#!/usr/bin/env python
# coding: utf-8

# # Pynbody Demo

# This notebook highlights some of the basic `pynbody` functionality to get you on the way to analyzing your own simulations. The `pynbody` webpage is [here]( http://pynbody.github.io/) and you can find the documentation with additional tutorials [here](http://pynbody.github.io/pynbody/). If you find that things are broken *please please please* let us know by submitting a [bug report on github](https://github.com/pynbody/pynbody/issues). If you want to run the notebook on your own machine, you need to get the [testdata tarball](https://github.com/pynbody/pynbody/releases) and change the path in the `load` function below accordingly. 

# In[1]:


get_ipython().run_line_magic('matplotlib', 'inline')
from matplotlib.pylab import *

rcParams['figure.figsize'] = (10,6)
rcParams['font.size'] = 18


# ## Basic data loading/exploration

# loading a simulation output using the `pynbody.load()` function, which tries to automatically determine which type of code output you have:

# In[2]:


import pynbody

s = pynbody.load('../nose/testdata/gasoline_ahf/g15784.lr.01024.gz')


# Note that the above assumes you have downloaded and unpacked the test data (in the nose folder).

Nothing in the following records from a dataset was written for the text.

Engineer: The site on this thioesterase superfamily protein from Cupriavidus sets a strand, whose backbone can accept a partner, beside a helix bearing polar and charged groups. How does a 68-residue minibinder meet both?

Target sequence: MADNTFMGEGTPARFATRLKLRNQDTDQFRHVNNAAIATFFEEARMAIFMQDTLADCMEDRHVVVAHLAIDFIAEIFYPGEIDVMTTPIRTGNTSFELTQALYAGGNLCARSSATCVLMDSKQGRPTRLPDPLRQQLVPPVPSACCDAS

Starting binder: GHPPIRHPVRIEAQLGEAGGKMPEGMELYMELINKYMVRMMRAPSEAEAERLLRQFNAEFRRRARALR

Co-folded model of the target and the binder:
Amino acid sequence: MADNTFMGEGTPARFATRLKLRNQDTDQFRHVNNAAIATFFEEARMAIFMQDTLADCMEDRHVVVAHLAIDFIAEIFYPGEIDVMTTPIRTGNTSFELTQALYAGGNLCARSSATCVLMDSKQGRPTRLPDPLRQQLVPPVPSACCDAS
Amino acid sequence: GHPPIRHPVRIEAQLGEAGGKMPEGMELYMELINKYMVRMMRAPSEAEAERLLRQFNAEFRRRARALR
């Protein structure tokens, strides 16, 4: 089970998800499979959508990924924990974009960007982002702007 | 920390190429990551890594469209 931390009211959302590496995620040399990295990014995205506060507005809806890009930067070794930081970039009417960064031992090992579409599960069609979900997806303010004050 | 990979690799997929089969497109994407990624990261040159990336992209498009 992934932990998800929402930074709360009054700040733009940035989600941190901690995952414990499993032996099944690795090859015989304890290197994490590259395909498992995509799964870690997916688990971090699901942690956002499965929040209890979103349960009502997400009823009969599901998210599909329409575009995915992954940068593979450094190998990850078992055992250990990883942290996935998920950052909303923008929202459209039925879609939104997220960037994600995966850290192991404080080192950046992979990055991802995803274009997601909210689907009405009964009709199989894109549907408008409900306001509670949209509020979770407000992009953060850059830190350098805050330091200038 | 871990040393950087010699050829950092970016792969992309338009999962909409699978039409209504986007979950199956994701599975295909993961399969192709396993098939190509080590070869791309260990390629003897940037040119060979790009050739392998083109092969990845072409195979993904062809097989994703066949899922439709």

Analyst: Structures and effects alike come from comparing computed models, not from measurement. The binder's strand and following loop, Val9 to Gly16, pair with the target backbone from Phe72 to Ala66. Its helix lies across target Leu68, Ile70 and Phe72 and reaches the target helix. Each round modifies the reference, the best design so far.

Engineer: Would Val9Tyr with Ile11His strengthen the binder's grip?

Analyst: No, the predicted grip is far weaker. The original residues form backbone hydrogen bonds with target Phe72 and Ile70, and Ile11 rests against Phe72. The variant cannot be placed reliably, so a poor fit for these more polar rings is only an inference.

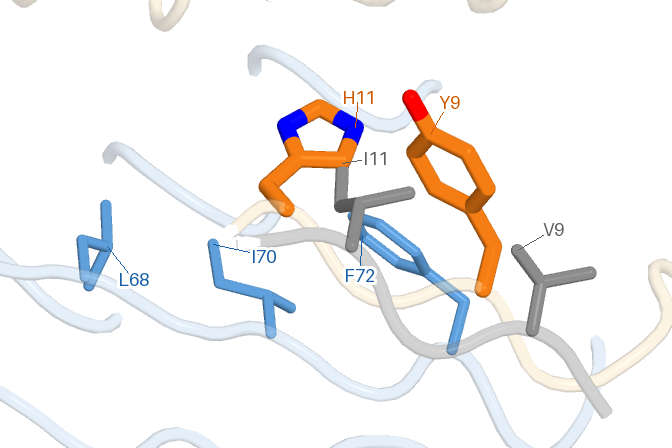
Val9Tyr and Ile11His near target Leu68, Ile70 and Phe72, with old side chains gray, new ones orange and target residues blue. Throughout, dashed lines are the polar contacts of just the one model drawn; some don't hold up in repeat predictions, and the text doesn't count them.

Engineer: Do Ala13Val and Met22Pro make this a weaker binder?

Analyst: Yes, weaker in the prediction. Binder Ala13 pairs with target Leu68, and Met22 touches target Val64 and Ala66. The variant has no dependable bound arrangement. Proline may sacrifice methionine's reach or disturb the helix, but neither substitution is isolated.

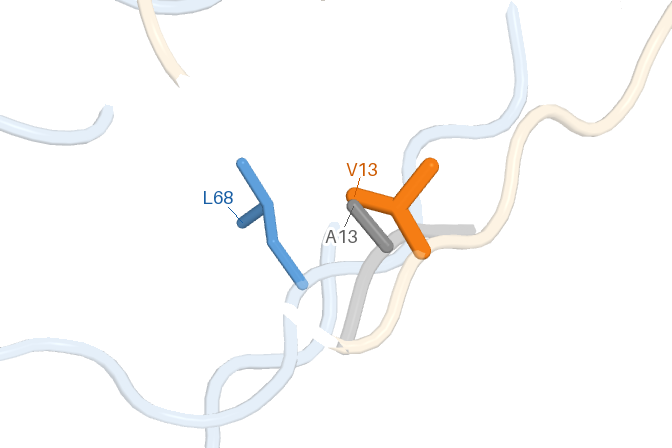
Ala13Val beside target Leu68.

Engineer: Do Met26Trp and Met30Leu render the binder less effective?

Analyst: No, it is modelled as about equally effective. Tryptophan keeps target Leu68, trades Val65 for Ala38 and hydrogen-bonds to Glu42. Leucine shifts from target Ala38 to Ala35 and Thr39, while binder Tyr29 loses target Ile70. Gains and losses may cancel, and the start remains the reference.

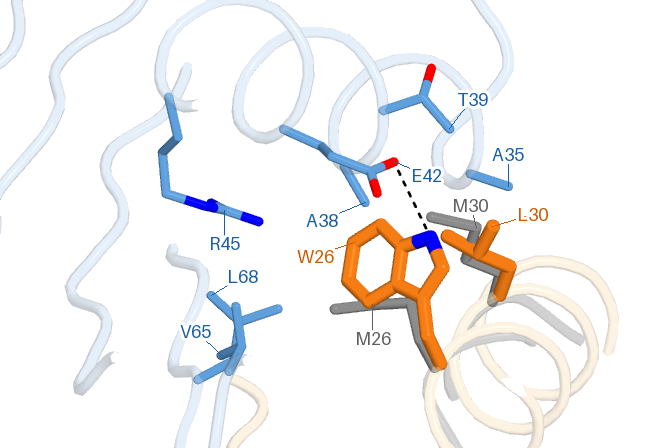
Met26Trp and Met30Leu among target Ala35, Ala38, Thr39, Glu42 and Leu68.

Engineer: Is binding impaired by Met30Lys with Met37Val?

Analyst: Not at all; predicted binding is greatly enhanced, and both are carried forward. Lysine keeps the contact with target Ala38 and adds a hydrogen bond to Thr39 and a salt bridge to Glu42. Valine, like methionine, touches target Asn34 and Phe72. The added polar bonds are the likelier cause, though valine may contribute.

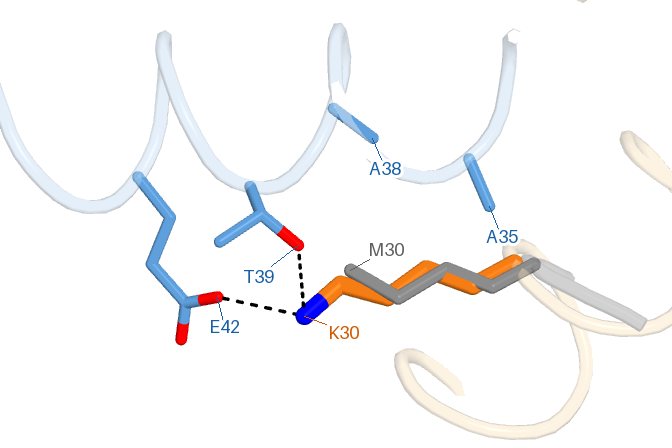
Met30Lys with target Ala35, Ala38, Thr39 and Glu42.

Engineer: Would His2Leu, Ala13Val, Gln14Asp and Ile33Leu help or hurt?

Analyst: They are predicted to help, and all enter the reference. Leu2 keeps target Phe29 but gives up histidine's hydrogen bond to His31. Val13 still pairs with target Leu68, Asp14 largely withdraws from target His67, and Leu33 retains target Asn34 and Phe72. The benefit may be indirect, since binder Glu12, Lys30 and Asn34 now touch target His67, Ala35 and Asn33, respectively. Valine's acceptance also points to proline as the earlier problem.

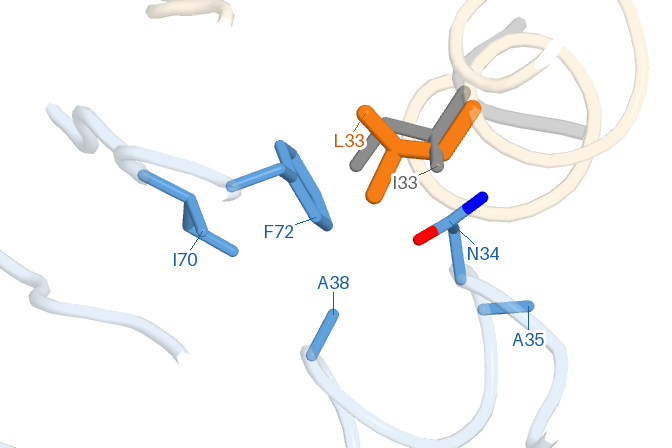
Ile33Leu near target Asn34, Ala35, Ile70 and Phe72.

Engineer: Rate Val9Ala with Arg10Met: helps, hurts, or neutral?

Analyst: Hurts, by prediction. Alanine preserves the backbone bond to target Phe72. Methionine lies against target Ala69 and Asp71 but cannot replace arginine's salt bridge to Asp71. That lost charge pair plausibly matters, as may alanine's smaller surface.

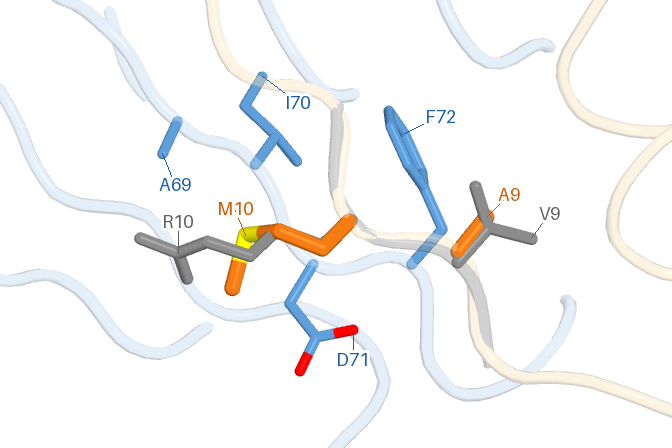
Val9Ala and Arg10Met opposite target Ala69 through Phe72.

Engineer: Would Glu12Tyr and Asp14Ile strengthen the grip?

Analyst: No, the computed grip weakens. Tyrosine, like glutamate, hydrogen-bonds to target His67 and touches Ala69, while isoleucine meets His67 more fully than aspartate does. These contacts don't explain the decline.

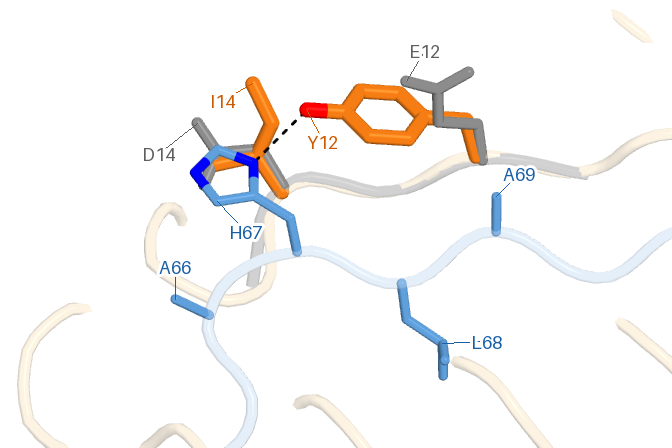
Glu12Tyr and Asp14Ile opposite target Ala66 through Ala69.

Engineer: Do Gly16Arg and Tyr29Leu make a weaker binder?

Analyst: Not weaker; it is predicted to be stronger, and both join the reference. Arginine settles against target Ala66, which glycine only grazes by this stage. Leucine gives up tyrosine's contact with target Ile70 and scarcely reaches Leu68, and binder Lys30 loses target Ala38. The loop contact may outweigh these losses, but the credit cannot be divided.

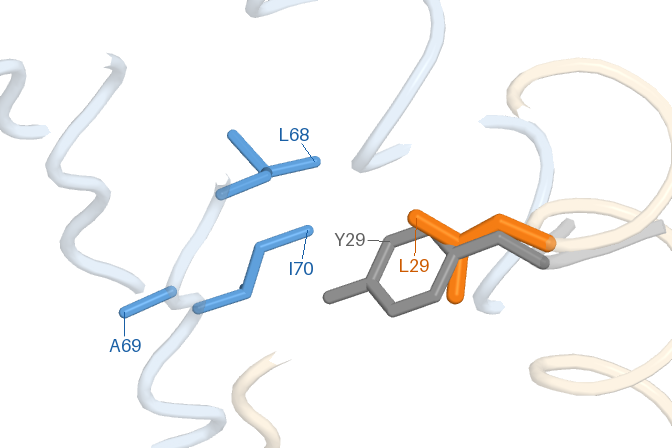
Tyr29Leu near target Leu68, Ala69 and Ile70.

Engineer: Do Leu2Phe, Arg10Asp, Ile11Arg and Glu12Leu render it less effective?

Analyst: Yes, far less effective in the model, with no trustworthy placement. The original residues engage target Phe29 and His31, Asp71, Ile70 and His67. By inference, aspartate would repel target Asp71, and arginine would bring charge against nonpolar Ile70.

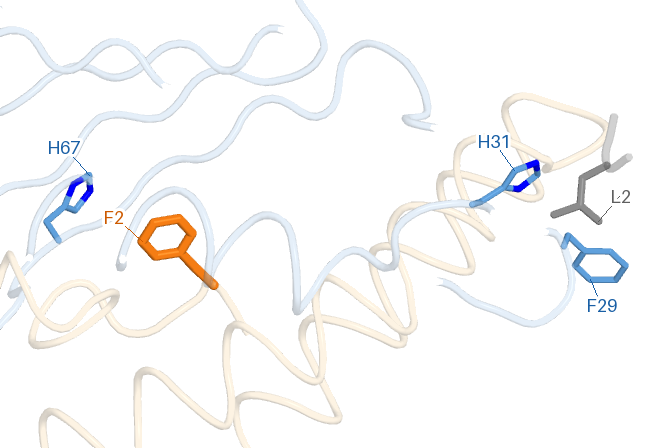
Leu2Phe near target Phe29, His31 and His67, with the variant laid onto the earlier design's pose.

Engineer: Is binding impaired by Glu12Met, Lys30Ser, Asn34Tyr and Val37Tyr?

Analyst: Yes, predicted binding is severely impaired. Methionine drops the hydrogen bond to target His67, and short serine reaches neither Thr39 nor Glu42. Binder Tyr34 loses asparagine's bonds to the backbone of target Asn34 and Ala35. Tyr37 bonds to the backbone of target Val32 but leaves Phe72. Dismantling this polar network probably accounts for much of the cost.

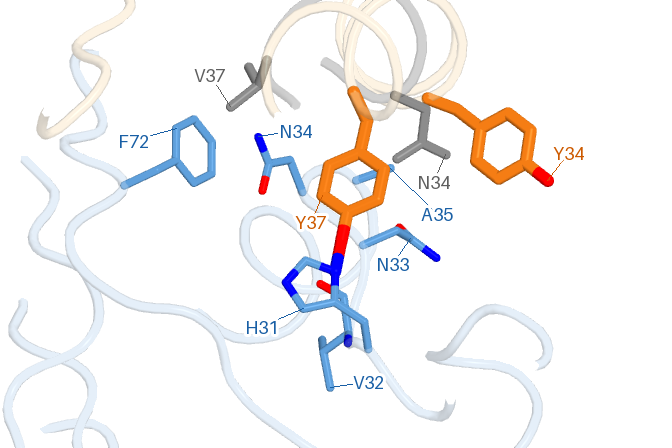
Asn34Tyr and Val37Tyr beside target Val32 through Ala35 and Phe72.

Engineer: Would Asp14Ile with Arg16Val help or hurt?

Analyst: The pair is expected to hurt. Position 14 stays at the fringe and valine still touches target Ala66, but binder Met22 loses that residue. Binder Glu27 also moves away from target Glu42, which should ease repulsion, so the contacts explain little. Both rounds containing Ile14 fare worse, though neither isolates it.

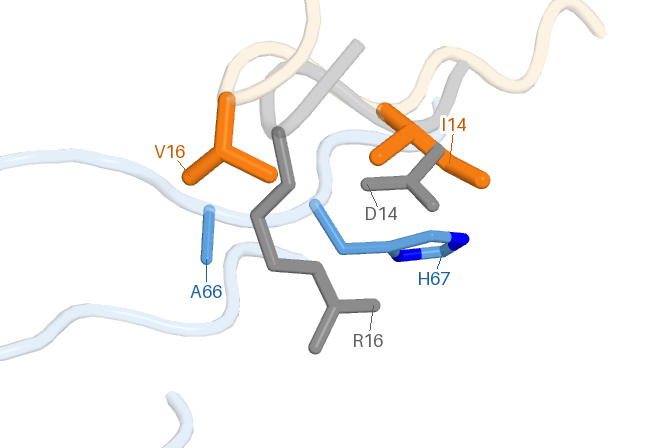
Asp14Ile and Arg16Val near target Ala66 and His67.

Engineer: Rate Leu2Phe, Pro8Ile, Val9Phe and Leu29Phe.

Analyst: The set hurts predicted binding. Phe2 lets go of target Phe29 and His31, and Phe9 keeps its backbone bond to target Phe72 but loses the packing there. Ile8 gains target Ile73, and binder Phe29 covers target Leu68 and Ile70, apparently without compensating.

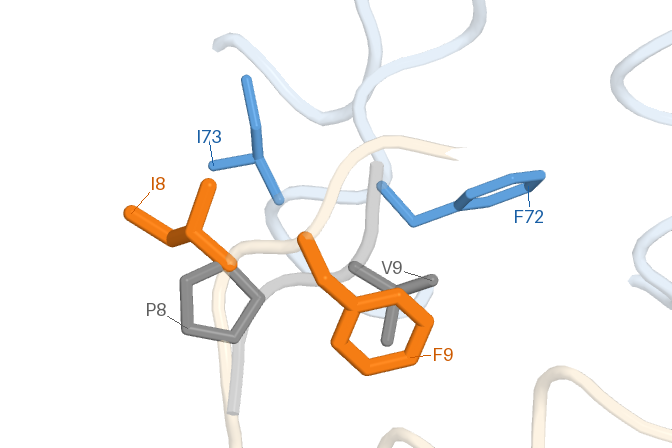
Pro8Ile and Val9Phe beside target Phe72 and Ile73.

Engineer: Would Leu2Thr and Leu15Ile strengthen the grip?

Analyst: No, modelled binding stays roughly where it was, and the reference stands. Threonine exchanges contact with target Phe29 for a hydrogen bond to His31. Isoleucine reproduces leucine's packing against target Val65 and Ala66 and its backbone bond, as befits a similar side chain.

You can obtain it
# [here](http://star.ucl.ac.uk/~app/testdata.tar.gz), if you haven't already. Or, of course, you can just substitute your favourite cosmological simulation.
# A quick look at some basic information about the run we just opened:

# In[3]:


s


# In[4]:


len(s)


# In[5]:


len(s.stars)


# `stars`, `gas`, `dark` also available as `s`, `g`, `d`

# In[6]:


len(s.g), len(s.gas), len(s.dark)


# the `properties` attribute of a `SimSnap` tells us some more basic info 

# In[7]:


s.properties


# In[8]:


s.properties['time'].in_units('Gyr')


# which quantities do we have available?

# In[9]:


s.keys()


# None! Because pynbody "lazy-loads" data... so lets see which data is actually on-disk:

# In[10]:


s.loadable_keys()


# ## Accessing data

# to access any of these arrays or vectors, you access them like a python dictionary: 

# In[11]:


s['pos'].in_units('kpc')


# Note that each array has units attached...

# In[12]:


s['mass'], s['vel'], s.g['HeI'], s.s['posform']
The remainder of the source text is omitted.